According to the research team, these mantle waves have several effects:
- They can trigger diamond-bearing volcanic eruptions, blasting magma from more than 150 kilometres below the surface.
- They generate pulses of land uplift far from the original rift zones.
- In East Antarctica, they created a coastal escarpment more than two kilometres high.
As the mantle wave migrated inland, it stripped away rock from deep beneath the continent. The land above lifted, similar to a hot air balloon rising after dropping ballast, creating a vast plateau. It took roughly 100 million years for this wave of uplift to reach the Gamburtsev mountains, located over 1,500km from the coast.
Crossing the Elevation Threshold
Elevation is critical for ice formation because air temperature drops by roughly 1°C for every 100 metres of elevation gained.
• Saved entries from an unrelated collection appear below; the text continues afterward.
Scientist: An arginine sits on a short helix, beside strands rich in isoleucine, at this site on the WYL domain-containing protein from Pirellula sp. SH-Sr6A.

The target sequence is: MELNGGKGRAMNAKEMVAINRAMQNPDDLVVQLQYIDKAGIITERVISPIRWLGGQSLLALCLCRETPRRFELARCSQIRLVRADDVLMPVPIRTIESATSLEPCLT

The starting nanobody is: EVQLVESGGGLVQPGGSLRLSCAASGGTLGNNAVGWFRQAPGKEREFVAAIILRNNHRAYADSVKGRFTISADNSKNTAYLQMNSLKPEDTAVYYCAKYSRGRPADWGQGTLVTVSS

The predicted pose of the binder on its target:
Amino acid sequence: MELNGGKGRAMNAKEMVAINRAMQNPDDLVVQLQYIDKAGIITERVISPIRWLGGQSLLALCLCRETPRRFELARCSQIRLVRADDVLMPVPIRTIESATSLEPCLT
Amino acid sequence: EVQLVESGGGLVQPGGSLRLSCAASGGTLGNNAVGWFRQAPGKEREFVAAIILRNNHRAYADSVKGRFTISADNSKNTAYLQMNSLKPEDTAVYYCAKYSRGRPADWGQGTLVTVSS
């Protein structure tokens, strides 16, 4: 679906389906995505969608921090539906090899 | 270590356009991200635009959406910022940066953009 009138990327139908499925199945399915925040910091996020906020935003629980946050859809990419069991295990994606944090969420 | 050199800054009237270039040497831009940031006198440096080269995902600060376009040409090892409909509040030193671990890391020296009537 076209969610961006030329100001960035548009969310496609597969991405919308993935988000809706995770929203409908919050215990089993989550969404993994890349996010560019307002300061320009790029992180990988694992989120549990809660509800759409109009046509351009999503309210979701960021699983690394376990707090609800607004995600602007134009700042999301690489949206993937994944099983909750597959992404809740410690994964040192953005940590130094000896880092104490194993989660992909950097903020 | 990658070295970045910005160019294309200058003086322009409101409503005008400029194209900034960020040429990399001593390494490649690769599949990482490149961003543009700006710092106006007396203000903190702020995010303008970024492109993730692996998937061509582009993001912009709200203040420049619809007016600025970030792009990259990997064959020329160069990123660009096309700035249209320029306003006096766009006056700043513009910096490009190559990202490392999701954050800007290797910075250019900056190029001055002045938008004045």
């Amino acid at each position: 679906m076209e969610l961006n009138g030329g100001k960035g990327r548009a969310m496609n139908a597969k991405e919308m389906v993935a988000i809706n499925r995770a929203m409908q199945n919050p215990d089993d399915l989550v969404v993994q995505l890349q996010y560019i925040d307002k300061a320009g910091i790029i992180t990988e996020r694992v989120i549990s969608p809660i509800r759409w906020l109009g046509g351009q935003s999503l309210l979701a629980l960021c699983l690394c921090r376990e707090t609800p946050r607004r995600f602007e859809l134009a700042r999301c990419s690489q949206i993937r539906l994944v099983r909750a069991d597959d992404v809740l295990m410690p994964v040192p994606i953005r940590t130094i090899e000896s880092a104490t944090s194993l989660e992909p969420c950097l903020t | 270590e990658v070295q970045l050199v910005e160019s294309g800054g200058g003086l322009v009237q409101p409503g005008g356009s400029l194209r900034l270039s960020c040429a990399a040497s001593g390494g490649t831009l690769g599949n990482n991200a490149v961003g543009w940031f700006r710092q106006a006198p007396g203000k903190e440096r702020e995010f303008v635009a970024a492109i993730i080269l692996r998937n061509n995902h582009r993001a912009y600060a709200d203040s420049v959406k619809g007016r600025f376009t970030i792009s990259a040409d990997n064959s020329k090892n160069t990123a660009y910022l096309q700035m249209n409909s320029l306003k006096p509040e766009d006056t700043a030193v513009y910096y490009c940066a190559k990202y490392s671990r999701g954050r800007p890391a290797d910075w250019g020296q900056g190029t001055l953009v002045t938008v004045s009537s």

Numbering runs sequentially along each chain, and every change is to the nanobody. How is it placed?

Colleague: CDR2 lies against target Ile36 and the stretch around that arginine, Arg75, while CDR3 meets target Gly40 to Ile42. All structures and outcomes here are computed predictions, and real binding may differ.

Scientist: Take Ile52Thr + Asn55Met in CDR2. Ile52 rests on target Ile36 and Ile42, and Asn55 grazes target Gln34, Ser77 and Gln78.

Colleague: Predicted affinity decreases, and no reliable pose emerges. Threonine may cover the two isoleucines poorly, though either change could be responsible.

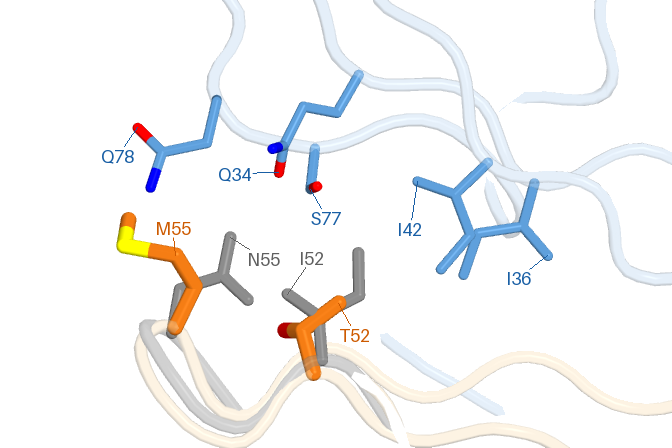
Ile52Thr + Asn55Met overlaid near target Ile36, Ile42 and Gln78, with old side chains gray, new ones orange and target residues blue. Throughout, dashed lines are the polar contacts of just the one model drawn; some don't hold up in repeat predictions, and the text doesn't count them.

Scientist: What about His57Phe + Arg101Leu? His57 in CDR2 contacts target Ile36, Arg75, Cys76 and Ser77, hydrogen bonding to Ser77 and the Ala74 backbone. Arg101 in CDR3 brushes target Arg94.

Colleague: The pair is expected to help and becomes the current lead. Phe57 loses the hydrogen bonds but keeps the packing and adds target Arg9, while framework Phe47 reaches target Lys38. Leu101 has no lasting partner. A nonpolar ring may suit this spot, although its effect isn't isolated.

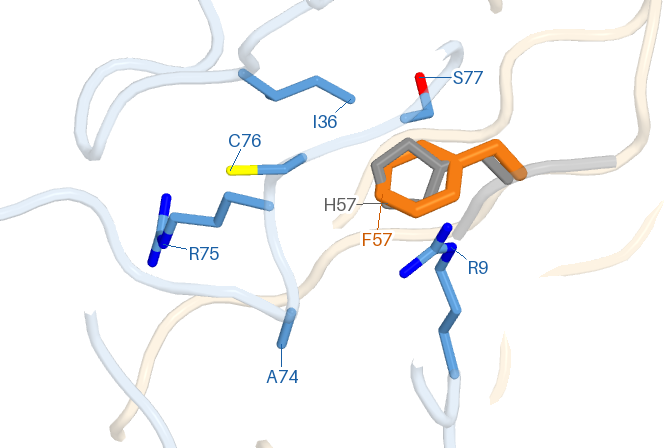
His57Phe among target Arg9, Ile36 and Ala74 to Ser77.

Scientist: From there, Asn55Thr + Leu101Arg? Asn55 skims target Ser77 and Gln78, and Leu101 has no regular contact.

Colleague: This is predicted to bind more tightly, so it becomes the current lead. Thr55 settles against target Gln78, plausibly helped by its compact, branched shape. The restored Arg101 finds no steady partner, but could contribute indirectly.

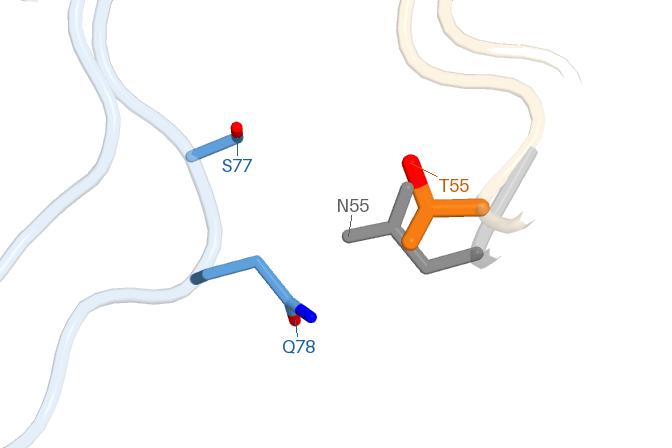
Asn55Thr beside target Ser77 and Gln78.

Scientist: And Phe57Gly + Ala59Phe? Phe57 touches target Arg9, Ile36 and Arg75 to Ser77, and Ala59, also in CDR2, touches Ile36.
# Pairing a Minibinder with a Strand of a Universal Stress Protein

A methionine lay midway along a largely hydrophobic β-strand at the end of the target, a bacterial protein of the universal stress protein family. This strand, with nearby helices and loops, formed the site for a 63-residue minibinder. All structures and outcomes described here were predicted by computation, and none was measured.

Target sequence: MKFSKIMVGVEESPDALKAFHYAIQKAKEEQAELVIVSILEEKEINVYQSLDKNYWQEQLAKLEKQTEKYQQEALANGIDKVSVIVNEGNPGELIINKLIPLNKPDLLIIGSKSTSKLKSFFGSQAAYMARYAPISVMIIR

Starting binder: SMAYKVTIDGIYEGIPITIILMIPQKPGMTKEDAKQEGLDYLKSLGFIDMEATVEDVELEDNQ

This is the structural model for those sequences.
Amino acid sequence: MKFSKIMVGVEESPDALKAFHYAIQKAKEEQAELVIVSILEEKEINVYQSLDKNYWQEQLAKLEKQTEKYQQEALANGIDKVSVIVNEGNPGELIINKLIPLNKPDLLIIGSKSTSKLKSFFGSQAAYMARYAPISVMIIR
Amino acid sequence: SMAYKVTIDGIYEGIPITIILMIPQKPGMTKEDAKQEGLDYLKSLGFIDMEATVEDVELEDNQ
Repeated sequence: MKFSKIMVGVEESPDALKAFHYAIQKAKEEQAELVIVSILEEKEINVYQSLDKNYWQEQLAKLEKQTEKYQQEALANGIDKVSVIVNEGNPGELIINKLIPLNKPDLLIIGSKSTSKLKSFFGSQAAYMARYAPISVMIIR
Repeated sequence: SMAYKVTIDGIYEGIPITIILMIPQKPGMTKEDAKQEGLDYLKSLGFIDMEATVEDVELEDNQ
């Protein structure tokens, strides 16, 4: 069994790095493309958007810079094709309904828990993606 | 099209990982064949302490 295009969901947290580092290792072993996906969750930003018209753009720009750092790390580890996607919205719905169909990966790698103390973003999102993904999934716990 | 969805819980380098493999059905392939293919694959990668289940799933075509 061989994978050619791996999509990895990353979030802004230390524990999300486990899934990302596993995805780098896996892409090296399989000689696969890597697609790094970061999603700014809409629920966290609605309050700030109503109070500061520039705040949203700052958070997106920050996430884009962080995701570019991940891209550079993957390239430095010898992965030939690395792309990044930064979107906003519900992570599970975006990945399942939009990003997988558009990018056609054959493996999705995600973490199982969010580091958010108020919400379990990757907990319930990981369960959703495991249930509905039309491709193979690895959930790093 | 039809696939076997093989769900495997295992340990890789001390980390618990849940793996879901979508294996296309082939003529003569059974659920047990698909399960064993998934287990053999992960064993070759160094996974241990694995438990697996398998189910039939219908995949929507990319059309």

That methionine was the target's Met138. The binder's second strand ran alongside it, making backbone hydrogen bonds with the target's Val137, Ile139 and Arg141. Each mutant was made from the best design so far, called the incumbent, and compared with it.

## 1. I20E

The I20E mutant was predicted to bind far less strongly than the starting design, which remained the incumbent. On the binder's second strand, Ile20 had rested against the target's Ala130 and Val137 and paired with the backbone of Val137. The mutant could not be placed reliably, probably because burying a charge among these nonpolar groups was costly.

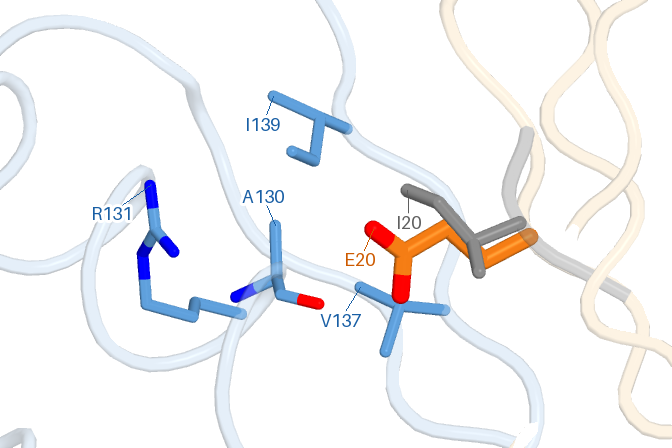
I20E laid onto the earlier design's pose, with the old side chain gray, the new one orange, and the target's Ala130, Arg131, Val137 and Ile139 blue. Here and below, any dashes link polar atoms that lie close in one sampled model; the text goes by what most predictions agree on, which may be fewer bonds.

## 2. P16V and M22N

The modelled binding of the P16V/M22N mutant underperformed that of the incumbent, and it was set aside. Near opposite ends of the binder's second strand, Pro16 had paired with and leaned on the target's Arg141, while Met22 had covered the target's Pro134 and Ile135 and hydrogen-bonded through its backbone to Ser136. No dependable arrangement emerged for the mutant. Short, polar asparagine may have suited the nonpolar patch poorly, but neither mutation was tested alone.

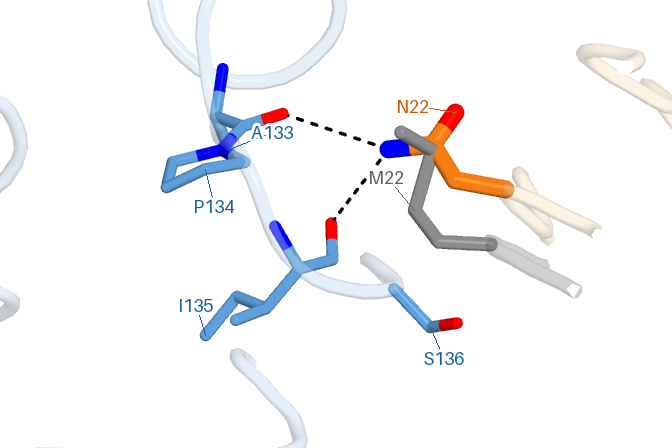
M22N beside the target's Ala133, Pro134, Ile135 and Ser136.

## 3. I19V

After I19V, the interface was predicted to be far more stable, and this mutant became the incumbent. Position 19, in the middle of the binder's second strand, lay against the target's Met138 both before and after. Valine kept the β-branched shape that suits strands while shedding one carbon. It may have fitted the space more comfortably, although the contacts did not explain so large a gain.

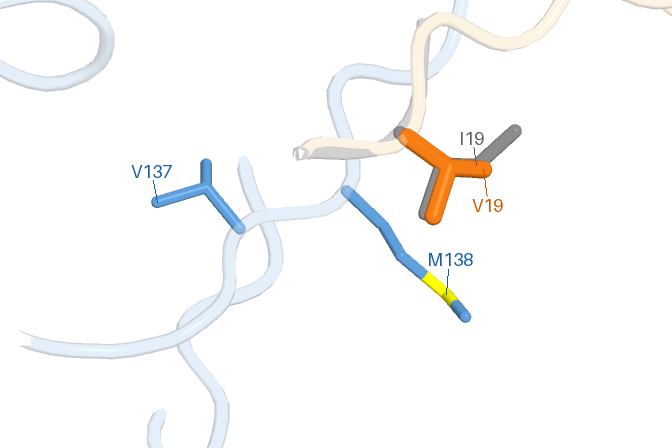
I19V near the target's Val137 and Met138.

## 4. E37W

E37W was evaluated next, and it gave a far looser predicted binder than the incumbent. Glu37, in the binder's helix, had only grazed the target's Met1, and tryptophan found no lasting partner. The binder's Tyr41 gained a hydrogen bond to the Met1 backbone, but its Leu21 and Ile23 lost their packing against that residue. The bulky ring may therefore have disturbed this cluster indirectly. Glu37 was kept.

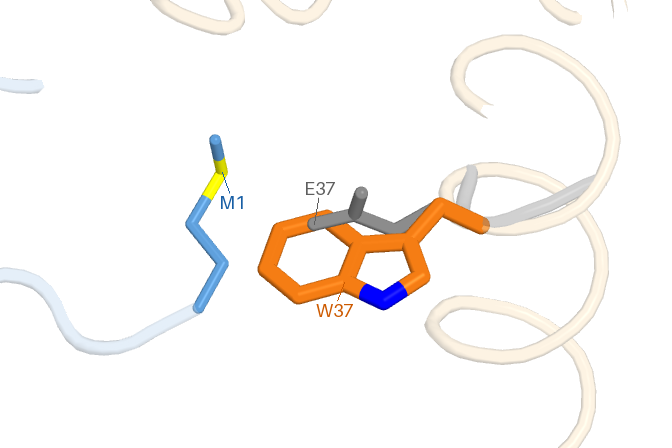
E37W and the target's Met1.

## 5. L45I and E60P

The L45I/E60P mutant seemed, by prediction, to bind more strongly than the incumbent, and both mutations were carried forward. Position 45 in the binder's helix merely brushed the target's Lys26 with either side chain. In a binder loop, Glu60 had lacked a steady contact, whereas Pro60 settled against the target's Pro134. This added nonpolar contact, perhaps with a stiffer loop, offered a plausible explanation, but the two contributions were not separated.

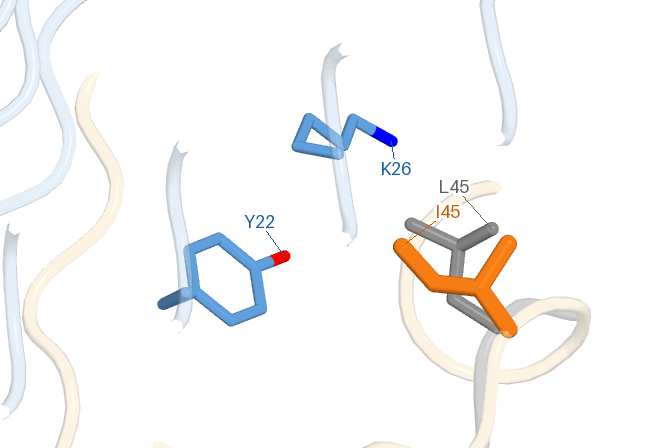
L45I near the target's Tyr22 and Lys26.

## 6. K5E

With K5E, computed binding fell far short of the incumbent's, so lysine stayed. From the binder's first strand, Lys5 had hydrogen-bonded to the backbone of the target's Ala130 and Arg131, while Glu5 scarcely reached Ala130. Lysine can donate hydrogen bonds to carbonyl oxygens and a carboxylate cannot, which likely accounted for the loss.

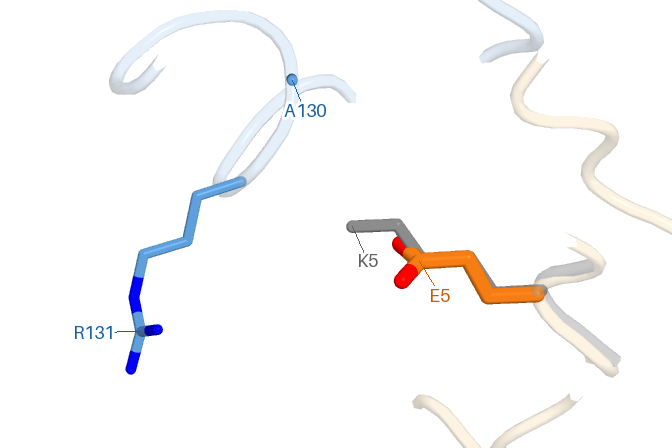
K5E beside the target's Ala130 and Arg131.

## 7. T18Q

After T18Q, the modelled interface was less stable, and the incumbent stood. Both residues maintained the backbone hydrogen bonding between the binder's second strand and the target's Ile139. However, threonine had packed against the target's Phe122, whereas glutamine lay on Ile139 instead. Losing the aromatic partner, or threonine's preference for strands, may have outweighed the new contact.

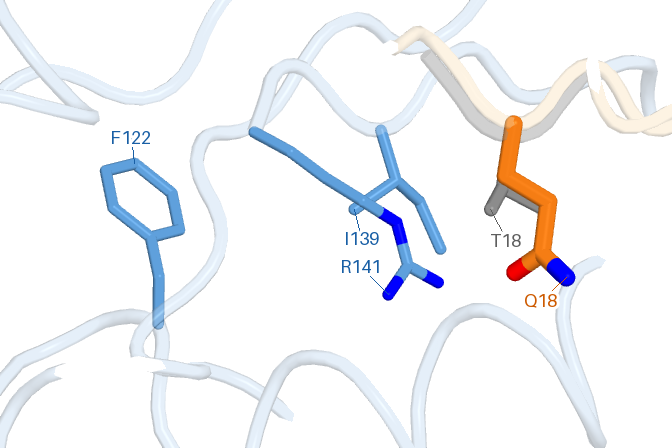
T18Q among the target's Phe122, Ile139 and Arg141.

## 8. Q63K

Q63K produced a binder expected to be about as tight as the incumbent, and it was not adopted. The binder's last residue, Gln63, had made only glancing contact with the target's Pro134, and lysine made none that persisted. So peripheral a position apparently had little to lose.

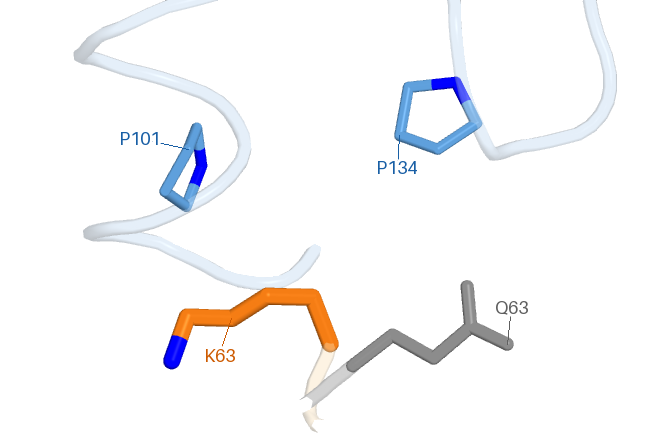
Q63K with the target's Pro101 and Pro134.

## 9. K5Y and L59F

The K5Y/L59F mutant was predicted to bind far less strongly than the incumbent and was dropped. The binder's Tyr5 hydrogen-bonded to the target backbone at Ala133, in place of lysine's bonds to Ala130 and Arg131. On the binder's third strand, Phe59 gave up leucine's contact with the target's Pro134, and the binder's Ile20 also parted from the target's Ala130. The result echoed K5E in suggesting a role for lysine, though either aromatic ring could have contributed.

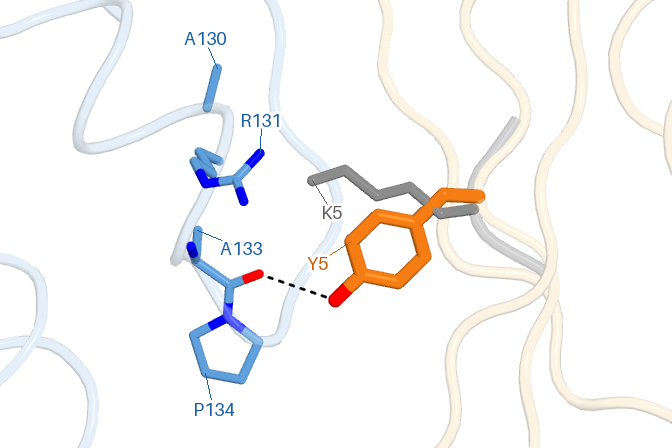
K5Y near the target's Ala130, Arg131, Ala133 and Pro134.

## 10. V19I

Until approximately 50 million years ago, most of the Gamburtsev mountains were below 1.5km, an altitude where snow typically melted during the summer. However, models show the mantle wave pushed much of this range above 2km around 50 million years ago, allowing snow and ice to persist year-round.
By around 45 million years ago, enough of the landscape had crossed this threshold for mountain glaciers to take hold and spread. This coincided with a global temperature drop from around 30°C 50 million years ago to closer to 20°C.
Feedback Loops and Global Impact
Once the glaciers established themselves in the highlands, two positive feedback loops accelerated the process. First, the ice and snow reflected more sunlight than bare rock, which researchers suggest lowered global temperatures by around 1°C. Second, as the air cooled, it held less water vapour — a powerful greenhouse gas, reducing the insulating blanket over the region and allowing temperatures to drop further.
These combined forces allowed the ice to expand from the mountains down to the coast. This specific geological uplift explains why the Arctic did not freeze at the same time; northern landmasses lacked the necessary elevation to cross the threshold. It took another 25 million years and significantly lower CO₂ levels for Arctic ice sheets to form.
This theory also resolves a second mystery: why sea-surface temperatures in the Southern Ocean remained unexpectedly warm for roughly 10 million years after the ice sheet formed. The 1°C global cooling caused by the ice sheet was not enough to plummet the temperatures of the surrounding polar oceans.
Context of a Changing Continent
The current frozen state of Antarctica is a stark contrast to its ancient history. Fossil evidence, including "seed-fern" trees (Glossopteris) discovered near the Beardmore Glacier, proves the continent once supported tropical forests. Geological records show that 450 million years ago, the crust making up Antarctica actually straddled the equator.
Other tectonic events contributed to the deep freeze. The widening of the sea between Antarctica and Australia and the separation of the Antarctic Peninsula from South America roughly 35 million years ago helped establish the cold Circumpolar Current. This current prevents warm water from reaching the coast, further isolating the continent.
The research, supported in part by funding for Visiting Professor Thomas Gernon of the GFZ Helmholtz Centre for Geosciences, suggests that the conditions required to form a continental ice sheet are extraordinarily specific and take geological timescales to assemble. The researchers warn that while these sheets take millions of years to grow, they can disappear much faster when they melt and cannot simply grow back once lost.